Pryazovia Worker Russian: Приазовский рабочий
- Type: social-political newspaper
- Format: A2
- Owner: SCM
- Publisher: PJSC «Pryazovia Worker»
- Editor: Nikolay Tokarskiy
- Founded: March 9, 1918
- Language: Russian
- Headquarters: Lenin Avenue, 19, Mariupol, Donetsk oblast 87500 Ukraine
- Website: http://pr.ua/

= Pryazovia Worker =

The Pryazovia Worker (Приазовский рабочий) is a regional Russian-language newspaper in Ukraine.

==History==
The newspaper was founded on March 9, 1918, in Mariupol.
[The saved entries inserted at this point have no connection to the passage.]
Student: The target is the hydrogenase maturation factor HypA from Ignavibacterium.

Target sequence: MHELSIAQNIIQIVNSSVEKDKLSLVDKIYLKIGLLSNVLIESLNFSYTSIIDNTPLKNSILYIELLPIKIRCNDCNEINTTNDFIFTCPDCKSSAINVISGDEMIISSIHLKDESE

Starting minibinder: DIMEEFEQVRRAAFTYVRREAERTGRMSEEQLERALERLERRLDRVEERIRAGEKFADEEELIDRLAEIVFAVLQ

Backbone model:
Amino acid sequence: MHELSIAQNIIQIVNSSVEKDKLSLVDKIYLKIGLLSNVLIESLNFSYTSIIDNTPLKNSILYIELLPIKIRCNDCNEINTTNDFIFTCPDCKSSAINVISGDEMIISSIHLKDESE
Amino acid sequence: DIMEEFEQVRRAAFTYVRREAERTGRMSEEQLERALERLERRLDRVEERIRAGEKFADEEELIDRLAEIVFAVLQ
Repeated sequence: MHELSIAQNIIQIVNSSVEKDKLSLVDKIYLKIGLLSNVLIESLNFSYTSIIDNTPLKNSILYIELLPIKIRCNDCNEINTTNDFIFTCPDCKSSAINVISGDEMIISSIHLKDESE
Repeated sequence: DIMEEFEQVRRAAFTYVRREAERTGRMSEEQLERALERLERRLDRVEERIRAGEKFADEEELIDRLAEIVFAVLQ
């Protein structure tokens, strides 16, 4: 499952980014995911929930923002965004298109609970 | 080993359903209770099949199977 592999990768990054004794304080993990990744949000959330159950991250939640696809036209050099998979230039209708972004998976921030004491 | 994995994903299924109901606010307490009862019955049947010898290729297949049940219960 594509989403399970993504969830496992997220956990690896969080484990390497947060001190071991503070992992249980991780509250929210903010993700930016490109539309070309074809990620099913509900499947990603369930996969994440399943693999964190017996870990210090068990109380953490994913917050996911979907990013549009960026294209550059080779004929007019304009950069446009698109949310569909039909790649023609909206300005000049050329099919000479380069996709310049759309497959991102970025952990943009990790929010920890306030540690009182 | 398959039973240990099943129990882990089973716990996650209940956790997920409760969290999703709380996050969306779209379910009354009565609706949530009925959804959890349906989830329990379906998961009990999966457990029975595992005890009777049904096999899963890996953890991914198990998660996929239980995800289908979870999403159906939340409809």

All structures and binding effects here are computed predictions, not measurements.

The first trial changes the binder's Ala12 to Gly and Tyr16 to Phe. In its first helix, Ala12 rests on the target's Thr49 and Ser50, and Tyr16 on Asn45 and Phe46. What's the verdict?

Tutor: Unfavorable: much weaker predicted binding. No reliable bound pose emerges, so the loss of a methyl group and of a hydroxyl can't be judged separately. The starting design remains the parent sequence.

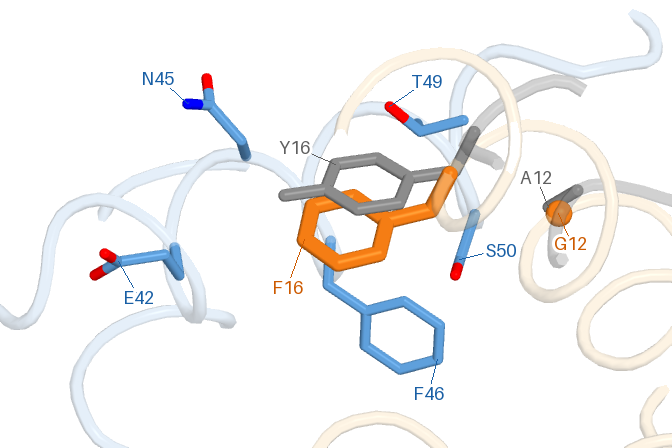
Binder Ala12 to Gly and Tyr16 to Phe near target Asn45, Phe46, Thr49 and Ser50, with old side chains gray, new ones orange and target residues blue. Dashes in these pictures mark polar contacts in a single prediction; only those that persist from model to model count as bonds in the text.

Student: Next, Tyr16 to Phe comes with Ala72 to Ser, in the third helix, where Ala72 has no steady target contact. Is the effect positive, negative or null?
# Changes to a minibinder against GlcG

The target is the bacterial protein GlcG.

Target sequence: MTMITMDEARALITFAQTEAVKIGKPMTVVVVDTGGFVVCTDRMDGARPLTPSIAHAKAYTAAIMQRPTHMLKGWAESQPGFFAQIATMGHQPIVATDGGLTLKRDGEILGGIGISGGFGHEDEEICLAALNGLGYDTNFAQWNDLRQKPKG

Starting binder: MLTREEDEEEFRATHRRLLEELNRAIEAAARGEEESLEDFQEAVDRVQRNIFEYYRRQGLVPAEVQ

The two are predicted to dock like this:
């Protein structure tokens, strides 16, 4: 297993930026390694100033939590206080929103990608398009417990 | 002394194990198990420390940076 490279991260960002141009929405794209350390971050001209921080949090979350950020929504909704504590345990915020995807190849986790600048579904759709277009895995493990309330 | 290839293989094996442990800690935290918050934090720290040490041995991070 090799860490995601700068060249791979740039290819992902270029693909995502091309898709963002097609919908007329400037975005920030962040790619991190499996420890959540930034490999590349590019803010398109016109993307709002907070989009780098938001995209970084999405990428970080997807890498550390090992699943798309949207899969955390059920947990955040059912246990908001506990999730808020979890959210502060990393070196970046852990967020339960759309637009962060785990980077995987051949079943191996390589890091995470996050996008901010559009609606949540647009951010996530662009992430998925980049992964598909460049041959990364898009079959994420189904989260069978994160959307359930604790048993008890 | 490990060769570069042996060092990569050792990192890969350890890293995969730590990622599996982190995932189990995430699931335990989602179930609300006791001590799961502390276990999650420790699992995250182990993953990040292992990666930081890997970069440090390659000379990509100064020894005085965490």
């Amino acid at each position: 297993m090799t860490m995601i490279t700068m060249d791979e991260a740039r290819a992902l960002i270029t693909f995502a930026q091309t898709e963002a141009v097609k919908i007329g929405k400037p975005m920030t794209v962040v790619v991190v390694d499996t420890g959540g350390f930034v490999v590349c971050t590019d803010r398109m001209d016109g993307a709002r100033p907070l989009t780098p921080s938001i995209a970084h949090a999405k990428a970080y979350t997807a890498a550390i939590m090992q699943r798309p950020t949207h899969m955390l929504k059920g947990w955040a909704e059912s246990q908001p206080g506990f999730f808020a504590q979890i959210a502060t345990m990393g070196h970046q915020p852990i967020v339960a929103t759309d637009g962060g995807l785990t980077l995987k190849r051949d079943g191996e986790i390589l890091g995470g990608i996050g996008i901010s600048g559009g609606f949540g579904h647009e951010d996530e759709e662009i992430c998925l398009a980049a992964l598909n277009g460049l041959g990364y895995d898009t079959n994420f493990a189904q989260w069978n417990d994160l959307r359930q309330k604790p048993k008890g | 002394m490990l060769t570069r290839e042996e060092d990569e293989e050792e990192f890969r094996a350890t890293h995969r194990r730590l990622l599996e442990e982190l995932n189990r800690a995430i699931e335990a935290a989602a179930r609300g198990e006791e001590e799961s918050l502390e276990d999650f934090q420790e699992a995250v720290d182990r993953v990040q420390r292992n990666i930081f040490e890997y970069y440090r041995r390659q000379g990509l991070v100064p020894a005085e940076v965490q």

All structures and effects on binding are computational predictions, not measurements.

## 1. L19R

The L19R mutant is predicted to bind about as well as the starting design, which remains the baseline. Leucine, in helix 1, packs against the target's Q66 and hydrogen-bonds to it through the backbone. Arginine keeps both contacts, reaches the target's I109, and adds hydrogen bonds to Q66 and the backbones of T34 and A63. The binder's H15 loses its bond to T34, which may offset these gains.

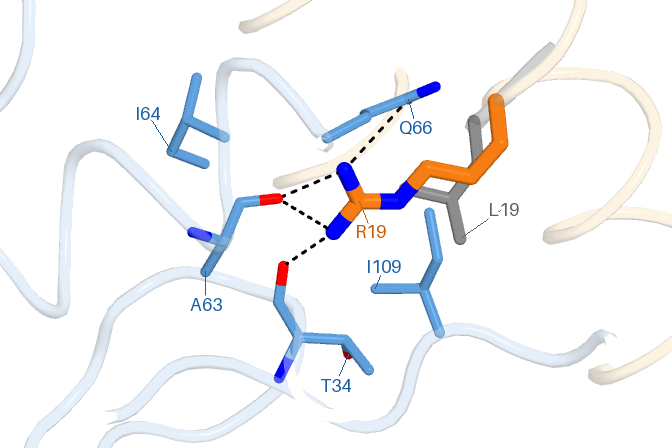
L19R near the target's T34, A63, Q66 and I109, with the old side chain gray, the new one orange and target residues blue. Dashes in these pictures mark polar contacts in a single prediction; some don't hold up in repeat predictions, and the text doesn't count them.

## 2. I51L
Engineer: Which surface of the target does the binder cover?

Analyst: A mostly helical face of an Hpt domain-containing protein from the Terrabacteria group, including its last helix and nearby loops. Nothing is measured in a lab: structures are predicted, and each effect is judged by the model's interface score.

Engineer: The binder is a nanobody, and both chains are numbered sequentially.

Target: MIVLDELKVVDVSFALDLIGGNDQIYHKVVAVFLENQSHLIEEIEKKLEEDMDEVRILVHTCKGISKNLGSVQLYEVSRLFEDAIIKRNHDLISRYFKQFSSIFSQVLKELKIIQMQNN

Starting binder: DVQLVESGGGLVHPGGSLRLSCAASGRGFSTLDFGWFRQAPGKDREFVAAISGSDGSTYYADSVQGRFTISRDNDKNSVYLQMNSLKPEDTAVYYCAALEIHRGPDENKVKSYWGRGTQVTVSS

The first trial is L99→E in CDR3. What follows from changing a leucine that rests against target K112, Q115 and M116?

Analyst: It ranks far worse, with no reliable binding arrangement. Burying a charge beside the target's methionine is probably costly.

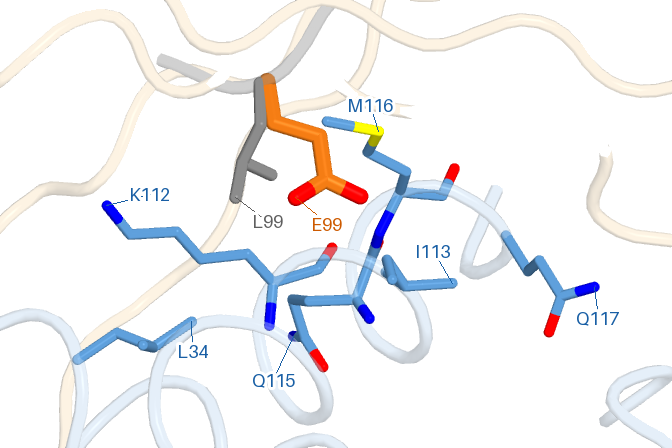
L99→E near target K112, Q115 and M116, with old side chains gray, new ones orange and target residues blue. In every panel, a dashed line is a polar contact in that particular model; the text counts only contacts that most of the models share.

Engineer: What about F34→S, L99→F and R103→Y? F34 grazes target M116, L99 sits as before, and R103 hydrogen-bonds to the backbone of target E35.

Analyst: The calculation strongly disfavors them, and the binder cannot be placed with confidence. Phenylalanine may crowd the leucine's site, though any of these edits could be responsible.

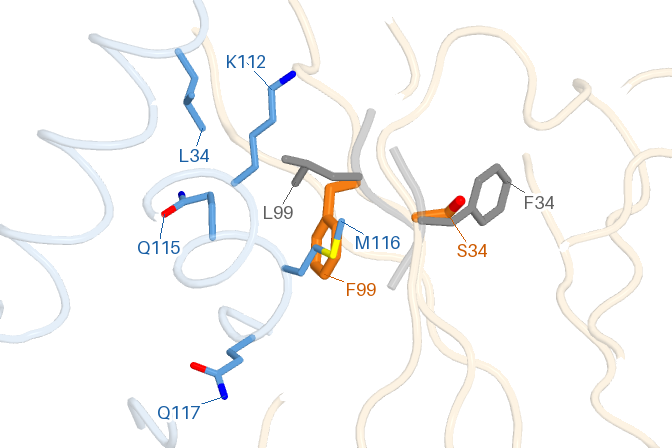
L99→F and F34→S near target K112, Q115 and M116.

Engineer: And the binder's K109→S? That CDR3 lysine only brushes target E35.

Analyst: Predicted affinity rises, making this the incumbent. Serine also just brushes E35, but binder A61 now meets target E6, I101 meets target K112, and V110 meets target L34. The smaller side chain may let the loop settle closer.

At various times, it published under different names: Reports of the Mariupol Military Revolutionary Committee («Известия Мариупольского военно-революционного комитета»), Reports of the Revolutionary and Party Committee of Mariupol («Известия Мариупольского ревкома и парткома»), Pryazovia Truth («Приазовская правда»), Our Truth («Наша правда»), and Pryazovia Proletarian («Приазовский пролетарий»). It began publishing under its current name on April 16, 1937.

==Today==
The newspaper is distribution throughout the south of the Donets Basin; it had the largest circulation in Donetsk oblast in 2010. It has its own printing, distribution network and shop. As of 2008, it had about 100 employees.

The newspaper is a subdivision of the company PJSC «Pryazovia Worker», which publishes other periodicals and runs an advertising agency. The beneficial owner of PJSC «Pryazovia Worker», holding 88.69% of shares, is SCM, the holding company of Rinat Akhmetov, the richest man in Ukraine.